The bench had questioned the senior legal advisors, regardless of whether an individual who needs to make a plan of action of vindication in a criminal trial with the help of ticket of a flight, where there was no signature and was only a printout from a computer, would that be able to document be not depended by the court for the need of such certificate. Regarding this, Justice Jayant said the document should be accepted by the court and later it can go for verification. Later, said that Section 65 B of Evidence Act is a procedural arrangement and if the electronic evidence is “true and important” the same can surely be admitted, subject as per the general inclination of the court and it might rely upon the circumstance, for example, “regardless of whether the individual creating such proof is in a situation to provide a certificate under Section 65B(4)”.
In Anvar P.V. case the Supreme Court explained that essential evidence of electronic record was not secured under Sections 65A and 65B of the Evidence Act.
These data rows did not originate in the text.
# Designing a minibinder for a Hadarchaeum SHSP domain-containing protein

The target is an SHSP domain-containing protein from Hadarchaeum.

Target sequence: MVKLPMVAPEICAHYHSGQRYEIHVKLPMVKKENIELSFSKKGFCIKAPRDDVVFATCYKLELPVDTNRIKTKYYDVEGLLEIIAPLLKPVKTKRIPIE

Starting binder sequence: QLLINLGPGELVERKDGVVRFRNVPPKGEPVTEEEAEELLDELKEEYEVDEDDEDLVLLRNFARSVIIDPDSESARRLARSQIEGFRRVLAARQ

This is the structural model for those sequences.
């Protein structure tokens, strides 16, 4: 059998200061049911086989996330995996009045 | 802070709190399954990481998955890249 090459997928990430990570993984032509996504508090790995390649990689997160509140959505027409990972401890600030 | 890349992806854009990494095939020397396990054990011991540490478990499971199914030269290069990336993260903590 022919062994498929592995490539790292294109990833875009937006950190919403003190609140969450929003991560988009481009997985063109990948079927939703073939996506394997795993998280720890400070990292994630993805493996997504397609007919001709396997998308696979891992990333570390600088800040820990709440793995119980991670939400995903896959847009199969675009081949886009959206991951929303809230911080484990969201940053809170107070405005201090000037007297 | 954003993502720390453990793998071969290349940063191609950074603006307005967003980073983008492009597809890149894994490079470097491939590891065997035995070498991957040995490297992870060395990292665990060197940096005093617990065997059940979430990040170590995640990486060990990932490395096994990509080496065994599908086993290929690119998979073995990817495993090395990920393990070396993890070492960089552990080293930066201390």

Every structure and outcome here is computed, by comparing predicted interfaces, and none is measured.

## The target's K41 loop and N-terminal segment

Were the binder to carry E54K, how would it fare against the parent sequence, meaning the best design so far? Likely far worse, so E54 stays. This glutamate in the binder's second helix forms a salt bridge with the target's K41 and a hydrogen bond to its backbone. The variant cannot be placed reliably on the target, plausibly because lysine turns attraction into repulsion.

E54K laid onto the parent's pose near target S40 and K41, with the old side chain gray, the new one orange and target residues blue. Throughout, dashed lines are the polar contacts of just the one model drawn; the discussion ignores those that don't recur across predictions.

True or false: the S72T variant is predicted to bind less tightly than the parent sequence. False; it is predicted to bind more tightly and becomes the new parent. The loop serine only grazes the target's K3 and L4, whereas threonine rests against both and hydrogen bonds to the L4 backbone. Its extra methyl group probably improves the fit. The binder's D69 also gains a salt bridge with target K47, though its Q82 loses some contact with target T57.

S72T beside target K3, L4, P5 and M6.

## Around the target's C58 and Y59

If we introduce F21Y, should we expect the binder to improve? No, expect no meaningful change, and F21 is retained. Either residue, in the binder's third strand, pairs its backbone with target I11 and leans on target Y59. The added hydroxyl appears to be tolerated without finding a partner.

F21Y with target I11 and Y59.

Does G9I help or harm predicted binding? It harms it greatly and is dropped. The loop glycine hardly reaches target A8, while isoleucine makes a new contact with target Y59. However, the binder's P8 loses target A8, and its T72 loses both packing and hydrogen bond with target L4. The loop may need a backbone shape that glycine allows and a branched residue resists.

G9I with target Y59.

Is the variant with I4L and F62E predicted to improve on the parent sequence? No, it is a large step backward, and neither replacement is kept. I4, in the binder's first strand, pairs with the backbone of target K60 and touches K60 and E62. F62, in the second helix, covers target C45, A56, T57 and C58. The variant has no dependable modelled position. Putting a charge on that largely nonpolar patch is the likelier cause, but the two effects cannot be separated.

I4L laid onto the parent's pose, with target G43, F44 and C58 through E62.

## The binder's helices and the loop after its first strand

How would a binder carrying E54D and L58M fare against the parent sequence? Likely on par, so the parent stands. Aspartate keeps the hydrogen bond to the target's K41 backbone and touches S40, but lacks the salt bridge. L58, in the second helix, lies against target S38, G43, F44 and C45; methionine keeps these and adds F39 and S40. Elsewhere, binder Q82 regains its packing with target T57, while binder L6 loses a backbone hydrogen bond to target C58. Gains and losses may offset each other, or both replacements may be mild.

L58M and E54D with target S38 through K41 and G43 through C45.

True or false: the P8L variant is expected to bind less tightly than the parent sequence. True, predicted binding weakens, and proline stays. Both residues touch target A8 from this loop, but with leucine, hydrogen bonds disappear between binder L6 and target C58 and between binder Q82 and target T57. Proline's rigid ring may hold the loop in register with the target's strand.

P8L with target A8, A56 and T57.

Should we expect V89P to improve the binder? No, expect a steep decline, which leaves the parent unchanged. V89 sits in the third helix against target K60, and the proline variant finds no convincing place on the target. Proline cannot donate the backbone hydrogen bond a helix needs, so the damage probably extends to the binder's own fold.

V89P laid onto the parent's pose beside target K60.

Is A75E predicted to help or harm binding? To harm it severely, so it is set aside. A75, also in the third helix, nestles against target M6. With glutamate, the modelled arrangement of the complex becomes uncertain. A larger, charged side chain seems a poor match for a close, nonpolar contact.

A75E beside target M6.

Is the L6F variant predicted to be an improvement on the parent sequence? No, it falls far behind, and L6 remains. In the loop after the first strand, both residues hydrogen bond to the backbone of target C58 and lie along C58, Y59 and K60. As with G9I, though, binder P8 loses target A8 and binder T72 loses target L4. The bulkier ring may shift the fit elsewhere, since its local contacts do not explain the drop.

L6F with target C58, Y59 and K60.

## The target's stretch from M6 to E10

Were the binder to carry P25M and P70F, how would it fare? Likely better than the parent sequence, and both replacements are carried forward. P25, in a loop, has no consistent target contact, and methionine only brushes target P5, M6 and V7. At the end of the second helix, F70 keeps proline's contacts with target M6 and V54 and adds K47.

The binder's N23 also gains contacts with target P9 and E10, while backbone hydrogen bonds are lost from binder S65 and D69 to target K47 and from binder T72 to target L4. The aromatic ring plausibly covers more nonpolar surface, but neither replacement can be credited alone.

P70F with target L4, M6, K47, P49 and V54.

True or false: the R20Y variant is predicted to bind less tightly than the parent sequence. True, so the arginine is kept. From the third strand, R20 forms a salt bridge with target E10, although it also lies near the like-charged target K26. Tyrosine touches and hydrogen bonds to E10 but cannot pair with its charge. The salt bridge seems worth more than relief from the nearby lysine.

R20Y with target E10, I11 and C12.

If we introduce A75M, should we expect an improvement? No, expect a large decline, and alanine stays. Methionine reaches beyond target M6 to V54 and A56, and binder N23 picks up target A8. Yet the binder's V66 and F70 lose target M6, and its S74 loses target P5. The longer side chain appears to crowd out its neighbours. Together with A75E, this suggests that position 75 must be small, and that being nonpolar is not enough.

Essential evidence is the document delivered before Court and the word “document” is defined under Section 3 of the Evidence Act to mean any issue communicated or depicted upon any substance by methods for letters, figures or checks, or by more than one of those methods, expected to be utilized, or which might be utilized, to record that issue.
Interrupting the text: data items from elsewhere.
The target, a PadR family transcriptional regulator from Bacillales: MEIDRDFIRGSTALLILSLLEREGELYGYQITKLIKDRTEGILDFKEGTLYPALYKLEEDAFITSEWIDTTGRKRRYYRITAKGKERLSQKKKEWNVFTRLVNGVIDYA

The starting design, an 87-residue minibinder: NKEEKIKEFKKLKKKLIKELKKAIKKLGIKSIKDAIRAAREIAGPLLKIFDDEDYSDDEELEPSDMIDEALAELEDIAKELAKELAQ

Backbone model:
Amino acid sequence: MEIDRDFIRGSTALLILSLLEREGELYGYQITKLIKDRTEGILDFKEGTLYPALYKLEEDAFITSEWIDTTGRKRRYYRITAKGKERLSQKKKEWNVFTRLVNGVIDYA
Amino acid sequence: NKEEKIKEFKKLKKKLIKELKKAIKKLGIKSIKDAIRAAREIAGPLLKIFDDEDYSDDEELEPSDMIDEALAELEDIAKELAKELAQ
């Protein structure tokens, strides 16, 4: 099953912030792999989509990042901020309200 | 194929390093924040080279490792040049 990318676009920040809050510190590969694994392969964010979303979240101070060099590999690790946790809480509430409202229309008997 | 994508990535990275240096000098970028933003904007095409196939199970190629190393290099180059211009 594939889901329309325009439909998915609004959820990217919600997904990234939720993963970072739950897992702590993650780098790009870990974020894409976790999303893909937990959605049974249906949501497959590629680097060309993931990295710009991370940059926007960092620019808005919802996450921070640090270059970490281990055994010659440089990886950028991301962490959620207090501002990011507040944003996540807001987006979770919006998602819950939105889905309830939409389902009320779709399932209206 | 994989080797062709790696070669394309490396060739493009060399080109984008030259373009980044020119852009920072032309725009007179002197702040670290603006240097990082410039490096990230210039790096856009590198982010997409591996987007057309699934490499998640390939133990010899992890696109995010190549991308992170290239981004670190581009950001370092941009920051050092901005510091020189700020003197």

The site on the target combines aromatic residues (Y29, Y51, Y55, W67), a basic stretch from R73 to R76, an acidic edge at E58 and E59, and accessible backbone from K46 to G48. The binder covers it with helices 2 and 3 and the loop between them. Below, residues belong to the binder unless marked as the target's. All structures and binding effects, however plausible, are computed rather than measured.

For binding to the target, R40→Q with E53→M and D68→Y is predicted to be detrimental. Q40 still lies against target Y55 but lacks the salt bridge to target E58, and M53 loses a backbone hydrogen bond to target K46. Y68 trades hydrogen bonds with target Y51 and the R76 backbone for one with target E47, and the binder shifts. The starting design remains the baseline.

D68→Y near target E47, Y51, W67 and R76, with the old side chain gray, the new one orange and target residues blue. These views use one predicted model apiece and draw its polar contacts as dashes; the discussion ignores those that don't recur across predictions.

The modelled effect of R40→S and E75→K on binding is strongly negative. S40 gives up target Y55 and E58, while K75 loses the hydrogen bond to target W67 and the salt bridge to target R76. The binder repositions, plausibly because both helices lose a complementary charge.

With the innovative progression, the admissibility of the electronic evidence must be declared within the boundaries of Section 65B of the Indian Evidence Act and the recommendation of the law settled in the ongoing judgment of the Supreme Court and different other High Courts in India. All proof/evidence should be approved for authenticity. The weight given in legal proceeding relies on the veracity of the proof. Numerous electronic documents can be immediately approved through hash correlations.
 Prashant Nadaraj, S. O. (2020, April 30). Outlook. Retrieved from https://www.outlookindia.com/website/story/opinion-digital-courts-are-we-really-availing-infinite-possibilities-of-technology/351800
 Prashanti. (n.d.). Legalservicesindia. Retrieved from http://www.legalservicesindia.com/article/2027/E-Evidence-in-India.html
 IGI Global. (n.d.). Retrieved from https://www.igi-global.com/dictionary/documents-signatures-tanzania/8690
 The Economic Times. (2018, Feb 4). Retrieved from https://economictimes.indiatimes.com/news/politics-and-nation/courts-can-rely-on-electronic-records-without-certificate-supreme court/articleshow/62777759.cms?from=mdr
 Dalmia, V. (2018, July 4). Mondaq. Retrieved from https://www.mondaq.com/india/disclosure-electronic-discovery-privilege/715108/admissibility-of-electronic-evidence-under-the-indian-evidence-act-1872
This Article is Authored by Saumya Upadhyay, 2nd Year, Law Student at Xavier Law School, Xavier University Bhubaneswar.
Also Read – How To Prove A Document In Indian Evidence Act?